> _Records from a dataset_
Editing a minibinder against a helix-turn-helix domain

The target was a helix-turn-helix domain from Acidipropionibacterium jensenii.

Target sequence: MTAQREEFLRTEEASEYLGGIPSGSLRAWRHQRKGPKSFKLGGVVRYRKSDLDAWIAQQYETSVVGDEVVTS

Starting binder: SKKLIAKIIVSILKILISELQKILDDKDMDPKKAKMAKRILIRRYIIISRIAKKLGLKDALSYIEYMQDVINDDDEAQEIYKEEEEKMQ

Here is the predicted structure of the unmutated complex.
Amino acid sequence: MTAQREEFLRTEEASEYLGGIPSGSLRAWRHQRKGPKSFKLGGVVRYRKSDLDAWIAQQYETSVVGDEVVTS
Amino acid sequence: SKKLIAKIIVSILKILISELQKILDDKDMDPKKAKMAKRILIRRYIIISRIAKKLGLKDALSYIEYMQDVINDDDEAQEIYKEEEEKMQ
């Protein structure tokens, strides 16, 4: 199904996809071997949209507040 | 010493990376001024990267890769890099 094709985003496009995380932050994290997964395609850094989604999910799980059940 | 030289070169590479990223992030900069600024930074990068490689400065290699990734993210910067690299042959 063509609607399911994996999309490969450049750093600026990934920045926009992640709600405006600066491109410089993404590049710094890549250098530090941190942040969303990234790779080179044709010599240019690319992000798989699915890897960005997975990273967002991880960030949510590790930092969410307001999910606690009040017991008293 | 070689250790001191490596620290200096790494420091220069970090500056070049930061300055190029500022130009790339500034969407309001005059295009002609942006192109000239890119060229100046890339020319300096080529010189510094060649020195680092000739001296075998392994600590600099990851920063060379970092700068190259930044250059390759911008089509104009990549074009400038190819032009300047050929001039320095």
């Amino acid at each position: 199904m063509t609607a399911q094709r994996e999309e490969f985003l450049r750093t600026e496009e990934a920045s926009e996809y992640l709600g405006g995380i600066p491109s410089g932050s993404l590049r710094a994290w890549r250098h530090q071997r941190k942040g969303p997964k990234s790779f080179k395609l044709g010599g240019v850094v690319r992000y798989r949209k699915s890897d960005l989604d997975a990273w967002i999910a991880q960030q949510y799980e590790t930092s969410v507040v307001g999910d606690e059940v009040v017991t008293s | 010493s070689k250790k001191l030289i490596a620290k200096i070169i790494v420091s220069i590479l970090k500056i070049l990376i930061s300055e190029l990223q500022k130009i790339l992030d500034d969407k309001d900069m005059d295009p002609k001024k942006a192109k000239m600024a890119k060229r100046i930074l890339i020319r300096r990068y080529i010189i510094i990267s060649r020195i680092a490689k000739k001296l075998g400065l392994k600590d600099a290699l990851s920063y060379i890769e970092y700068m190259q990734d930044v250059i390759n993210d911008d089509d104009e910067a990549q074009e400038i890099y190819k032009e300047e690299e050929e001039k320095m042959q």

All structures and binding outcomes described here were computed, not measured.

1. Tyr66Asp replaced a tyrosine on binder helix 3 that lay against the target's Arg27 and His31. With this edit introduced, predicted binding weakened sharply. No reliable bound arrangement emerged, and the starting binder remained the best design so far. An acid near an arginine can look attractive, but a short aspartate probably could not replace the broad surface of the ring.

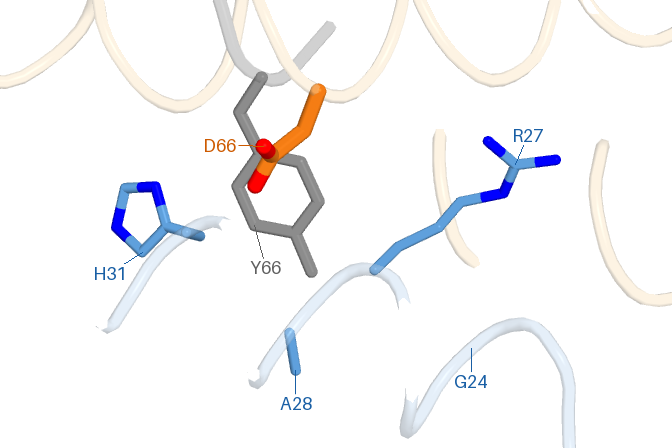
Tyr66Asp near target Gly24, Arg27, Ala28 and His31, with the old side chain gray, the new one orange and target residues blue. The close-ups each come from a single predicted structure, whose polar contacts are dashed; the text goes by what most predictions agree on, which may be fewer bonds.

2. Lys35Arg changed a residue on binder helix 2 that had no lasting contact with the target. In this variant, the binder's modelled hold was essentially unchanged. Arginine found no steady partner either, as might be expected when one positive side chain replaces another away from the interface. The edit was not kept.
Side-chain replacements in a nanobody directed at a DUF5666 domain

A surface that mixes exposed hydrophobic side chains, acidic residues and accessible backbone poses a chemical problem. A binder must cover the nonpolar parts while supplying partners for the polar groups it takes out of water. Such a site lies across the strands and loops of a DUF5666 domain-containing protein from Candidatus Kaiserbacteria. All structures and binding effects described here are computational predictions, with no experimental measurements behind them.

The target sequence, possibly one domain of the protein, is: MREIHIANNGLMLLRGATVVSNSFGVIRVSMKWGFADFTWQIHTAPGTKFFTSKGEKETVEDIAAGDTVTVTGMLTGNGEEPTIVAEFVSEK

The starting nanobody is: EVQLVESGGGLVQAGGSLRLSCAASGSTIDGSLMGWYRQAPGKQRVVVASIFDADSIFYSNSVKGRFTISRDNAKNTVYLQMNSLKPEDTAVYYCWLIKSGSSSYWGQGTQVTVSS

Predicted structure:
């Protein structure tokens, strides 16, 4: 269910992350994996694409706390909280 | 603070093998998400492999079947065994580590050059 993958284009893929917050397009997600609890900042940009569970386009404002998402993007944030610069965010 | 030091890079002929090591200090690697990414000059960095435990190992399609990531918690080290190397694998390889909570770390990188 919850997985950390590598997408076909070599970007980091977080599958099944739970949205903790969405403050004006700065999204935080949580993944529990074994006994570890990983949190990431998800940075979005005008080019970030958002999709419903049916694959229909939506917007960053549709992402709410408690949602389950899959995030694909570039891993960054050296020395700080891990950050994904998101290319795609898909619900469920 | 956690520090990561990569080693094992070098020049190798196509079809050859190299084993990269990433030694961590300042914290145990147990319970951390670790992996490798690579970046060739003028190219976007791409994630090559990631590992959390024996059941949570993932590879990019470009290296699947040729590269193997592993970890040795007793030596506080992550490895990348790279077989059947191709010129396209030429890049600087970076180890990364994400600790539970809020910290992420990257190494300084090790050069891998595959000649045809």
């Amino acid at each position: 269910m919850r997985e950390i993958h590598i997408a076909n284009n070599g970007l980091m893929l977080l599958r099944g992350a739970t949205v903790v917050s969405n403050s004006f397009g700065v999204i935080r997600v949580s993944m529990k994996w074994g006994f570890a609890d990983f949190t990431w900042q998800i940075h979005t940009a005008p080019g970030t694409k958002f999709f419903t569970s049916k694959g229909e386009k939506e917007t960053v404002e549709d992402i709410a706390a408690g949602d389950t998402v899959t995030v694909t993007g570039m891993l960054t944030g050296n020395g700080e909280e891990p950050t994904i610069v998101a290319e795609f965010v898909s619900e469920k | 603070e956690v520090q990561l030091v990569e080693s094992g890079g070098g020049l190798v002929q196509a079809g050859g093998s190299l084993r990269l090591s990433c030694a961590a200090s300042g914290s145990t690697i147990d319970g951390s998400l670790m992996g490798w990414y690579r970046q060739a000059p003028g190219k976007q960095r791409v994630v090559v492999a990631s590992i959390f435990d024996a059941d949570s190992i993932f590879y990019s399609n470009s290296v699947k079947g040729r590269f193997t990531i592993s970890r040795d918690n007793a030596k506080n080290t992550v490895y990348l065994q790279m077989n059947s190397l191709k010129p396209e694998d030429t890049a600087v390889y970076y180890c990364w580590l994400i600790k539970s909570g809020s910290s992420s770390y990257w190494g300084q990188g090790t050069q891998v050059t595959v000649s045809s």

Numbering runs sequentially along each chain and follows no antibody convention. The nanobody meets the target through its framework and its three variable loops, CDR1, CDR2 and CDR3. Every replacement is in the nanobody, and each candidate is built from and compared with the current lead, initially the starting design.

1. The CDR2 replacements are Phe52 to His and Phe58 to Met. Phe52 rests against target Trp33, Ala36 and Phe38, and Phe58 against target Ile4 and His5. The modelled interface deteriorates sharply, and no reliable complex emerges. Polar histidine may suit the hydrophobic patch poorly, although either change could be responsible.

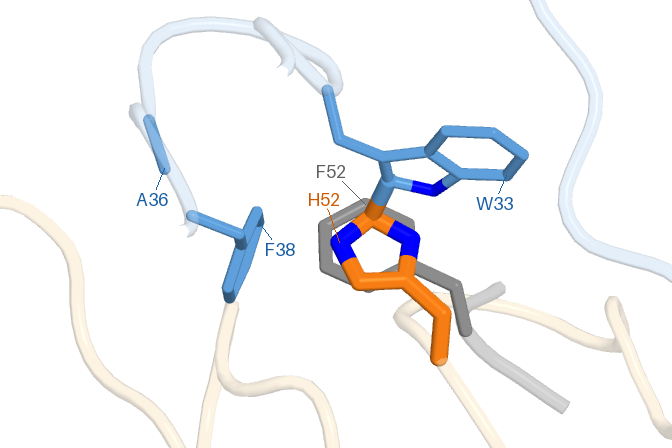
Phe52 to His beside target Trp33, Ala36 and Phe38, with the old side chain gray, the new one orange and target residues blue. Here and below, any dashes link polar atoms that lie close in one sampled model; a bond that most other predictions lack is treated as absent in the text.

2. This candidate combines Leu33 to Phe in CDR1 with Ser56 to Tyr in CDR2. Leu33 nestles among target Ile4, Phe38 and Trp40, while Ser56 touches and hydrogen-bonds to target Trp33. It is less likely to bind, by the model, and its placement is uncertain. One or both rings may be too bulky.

> _Exercise details_
Emit an exact copy of the lines spanning the start of the records to the line containing "16, 4: 199904996809071997949209507040", inclusive, and no other output.

> _Answer to the exercise_
Editing a minibinder against a helix-turn-helix domain

The target was a helix-turn-helix domain from Acidipropionibacterium jensenii.

Target sequence: MTAQREEFLRTEEASEYLGGIPSGSLRAWRHQRKGPKSFKLGGVVRYRKSDLDAWIAQQYETSVVGDEVVTS

Starting binder: SKKLIAKIIVSILKILISELQKILDDKDMDPKKAKMAKRILIRRYIIISRIAKKLGLKDALSYIEYMQDVINDDDEAQEIYKEEEEKMQ

Here is the predicted structure of the unmutated complex.
Amino acid sequence: MTAQREEFLRTEEASEYLGGIPSGSLRAWRHQRKGPKSFKLGGVVRYRKSDLDAWIAQQYETSVVGDEVVTS
Amino acid sequence: SKKLIAKIIVSILKILISELQKILDDKDMDPKKAKMAKRILIRRYIIISRIAKKLGLKDALSYIEYMQDVINDDDEAQEIYKEEEEKMQ
């Protein structure tokens, strides 16, 4: 199904996809071997949209507040 | 010493990376001024990267890769890099 094709985003496009995380932050994290997964395609850094989604999910799980059940 | 030289070169590479990223992030900069600024930074990068490689400065290699990734993210910067690299042959 063509609607399911994996999309490969450049750093600026990934920045926009992640709600405006600066491109410089993404590049710094890549250098530090941190942040969303990234790779080179044709010599240019690319992000798989699915890897960005997975990273967002991880960030949510590790930092969410307001999910606690009040017991008293 | 070689250790001191490596620290200096790494420091220069970090500056070049930061300055190029500022130009790339500034969407309001005059295009002609942006192109000239890119060229100046890339020319300096080529010189510094060649020195680092000739001296075998392994600590600099990851920063060379970092700068190259930044250059390759911008089509104009990549074009400038190819032009300047050929001039320095």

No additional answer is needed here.